TASK ITEM » Read the data below line by line and state how many lines hold "among". Nothing else belongs in the answer.

☆ ☆ ☆ ☆ ☆

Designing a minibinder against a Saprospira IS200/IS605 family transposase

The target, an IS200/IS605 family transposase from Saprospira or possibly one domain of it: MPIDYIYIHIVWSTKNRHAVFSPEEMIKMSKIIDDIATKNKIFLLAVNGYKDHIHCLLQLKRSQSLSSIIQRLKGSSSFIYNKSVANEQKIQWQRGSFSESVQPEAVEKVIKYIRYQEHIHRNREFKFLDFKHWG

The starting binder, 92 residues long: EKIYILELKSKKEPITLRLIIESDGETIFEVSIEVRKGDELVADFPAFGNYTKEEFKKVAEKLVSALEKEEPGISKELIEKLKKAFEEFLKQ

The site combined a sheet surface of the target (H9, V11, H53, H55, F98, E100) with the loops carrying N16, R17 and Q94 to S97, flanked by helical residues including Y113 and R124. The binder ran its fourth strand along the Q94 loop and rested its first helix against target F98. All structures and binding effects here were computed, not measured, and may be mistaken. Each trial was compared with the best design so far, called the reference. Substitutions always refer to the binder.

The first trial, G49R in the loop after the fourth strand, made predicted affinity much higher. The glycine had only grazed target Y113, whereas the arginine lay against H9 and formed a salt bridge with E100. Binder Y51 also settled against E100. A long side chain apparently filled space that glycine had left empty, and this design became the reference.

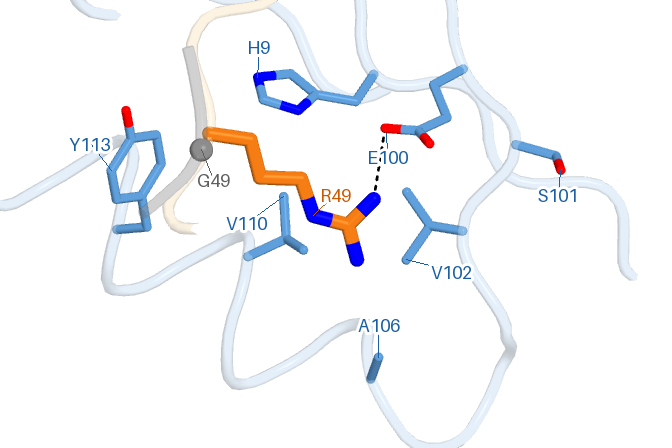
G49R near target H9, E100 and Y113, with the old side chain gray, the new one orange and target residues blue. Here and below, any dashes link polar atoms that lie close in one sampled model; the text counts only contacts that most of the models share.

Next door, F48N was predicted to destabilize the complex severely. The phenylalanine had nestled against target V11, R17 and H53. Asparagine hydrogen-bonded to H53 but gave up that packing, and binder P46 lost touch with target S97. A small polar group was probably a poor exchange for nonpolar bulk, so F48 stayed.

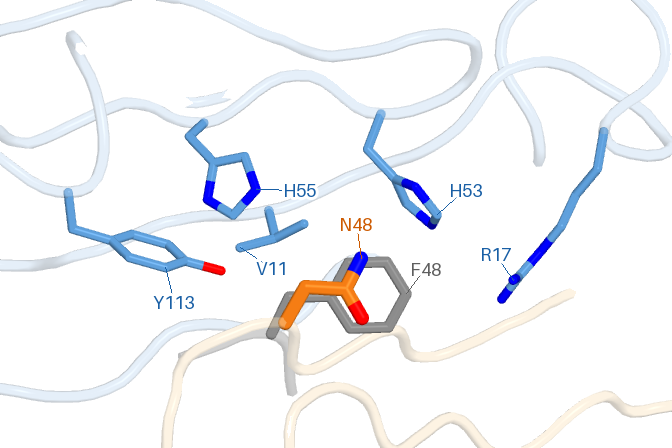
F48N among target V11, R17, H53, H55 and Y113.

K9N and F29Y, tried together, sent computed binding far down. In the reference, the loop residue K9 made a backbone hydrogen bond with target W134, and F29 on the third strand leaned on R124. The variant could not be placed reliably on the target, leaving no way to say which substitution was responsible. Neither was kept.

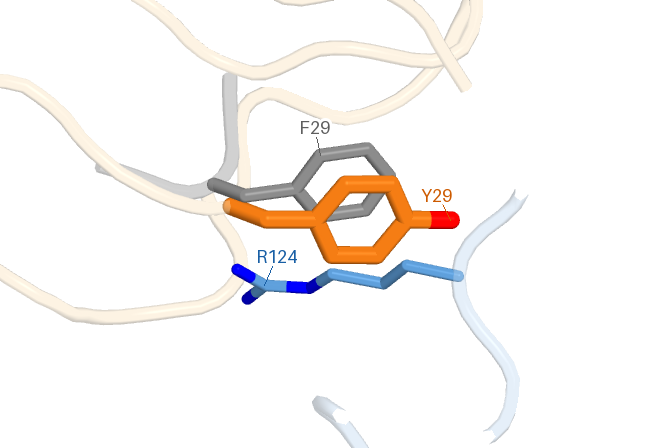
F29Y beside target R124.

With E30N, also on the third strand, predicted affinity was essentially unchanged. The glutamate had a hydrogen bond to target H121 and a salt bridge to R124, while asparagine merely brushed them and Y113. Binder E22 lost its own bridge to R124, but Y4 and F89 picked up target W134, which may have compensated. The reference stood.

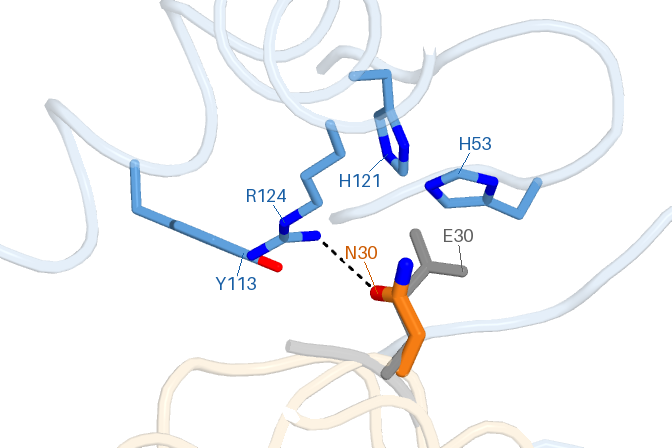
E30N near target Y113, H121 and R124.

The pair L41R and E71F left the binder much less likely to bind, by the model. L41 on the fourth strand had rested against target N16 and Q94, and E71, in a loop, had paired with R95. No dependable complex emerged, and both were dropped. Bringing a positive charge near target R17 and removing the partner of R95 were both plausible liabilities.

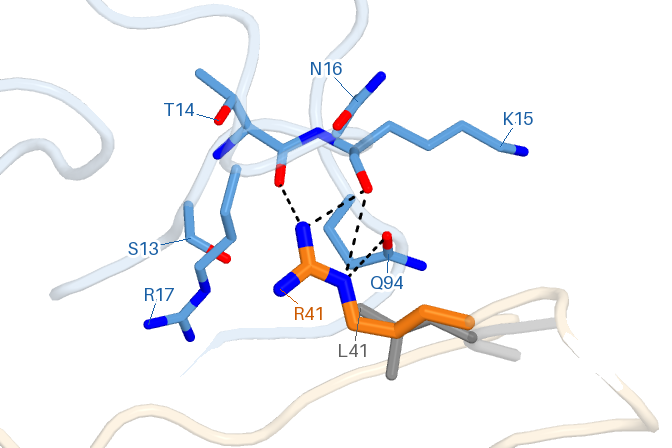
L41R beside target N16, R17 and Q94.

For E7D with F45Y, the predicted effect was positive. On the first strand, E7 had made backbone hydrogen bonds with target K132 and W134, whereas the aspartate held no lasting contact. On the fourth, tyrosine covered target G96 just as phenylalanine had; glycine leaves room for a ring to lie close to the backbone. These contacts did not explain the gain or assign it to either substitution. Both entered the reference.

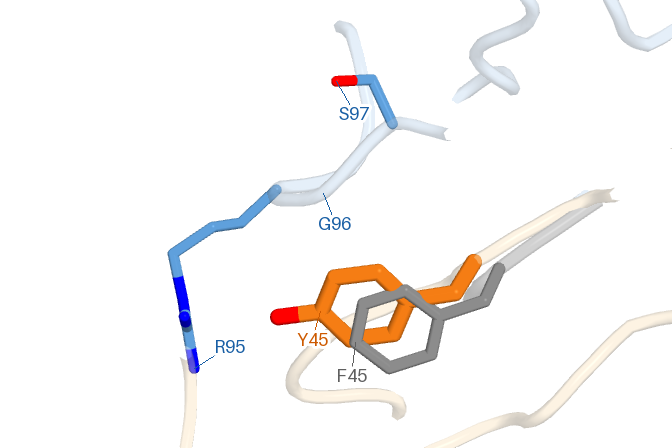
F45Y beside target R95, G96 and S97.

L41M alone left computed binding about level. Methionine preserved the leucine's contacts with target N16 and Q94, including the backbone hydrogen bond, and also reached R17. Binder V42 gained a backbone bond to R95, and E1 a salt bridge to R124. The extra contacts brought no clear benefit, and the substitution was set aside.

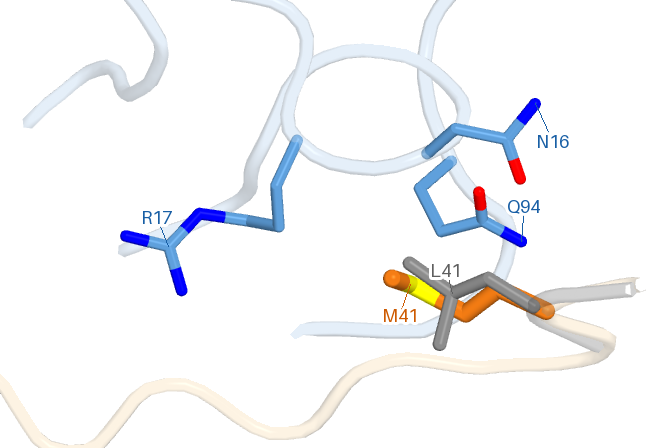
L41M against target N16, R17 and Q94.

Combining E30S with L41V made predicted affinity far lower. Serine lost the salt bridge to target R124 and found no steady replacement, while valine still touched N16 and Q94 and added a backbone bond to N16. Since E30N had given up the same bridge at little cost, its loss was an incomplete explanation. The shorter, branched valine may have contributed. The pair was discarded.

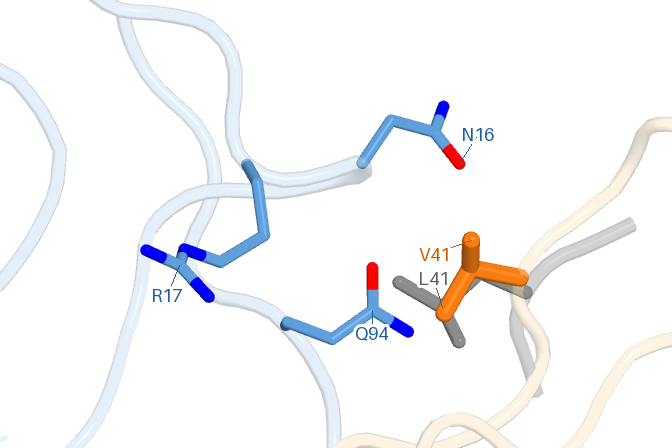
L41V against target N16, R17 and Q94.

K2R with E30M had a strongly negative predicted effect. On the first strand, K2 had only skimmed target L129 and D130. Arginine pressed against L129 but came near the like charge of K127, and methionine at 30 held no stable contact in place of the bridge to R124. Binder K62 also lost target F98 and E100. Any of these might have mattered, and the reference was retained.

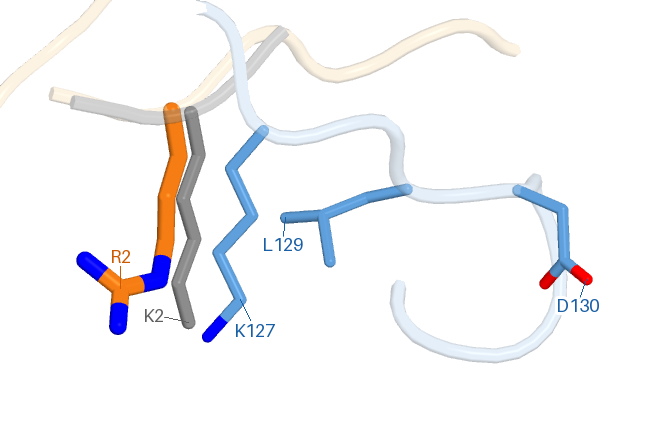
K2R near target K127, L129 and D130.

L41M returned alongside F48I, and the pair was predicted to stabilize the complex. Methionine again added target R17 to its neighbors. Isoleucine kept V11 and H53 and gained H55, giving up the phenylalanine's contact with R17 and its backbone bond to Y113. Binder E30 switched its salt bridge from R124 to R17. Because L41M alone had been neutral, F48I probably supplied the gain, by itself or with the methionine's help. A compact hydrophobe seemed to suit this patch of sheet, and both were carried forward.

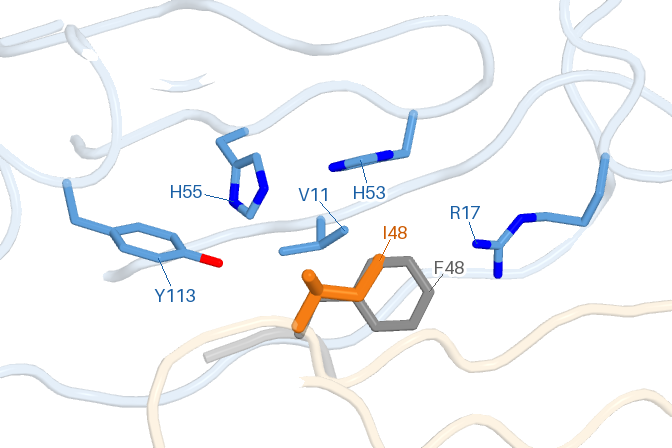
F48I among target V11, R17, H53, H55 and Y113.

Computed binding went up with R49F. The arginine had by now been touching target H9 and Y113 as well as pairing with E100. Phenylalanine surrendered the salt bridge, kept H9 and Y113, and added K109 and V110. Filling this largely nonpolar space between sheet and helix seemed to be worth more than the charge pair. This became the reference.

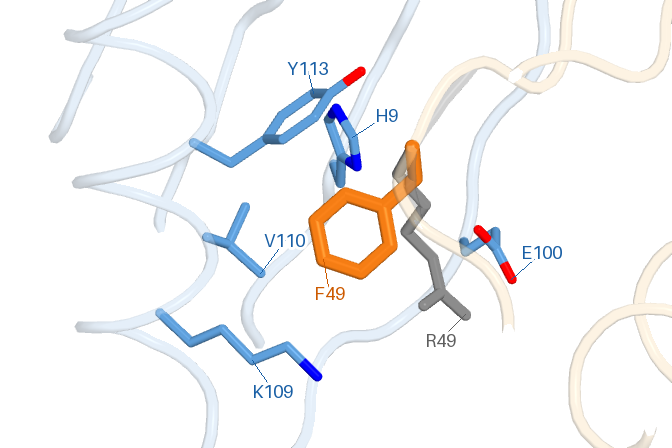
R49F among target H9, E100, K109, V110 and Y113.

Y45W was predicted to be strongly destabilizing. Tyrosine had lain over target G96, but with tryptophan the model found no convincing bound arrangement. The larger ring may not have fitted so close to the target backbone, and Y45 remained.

☆ ☆ ☆ ☆ ☆

OUTPUT FOR THIS EXERCISE » 3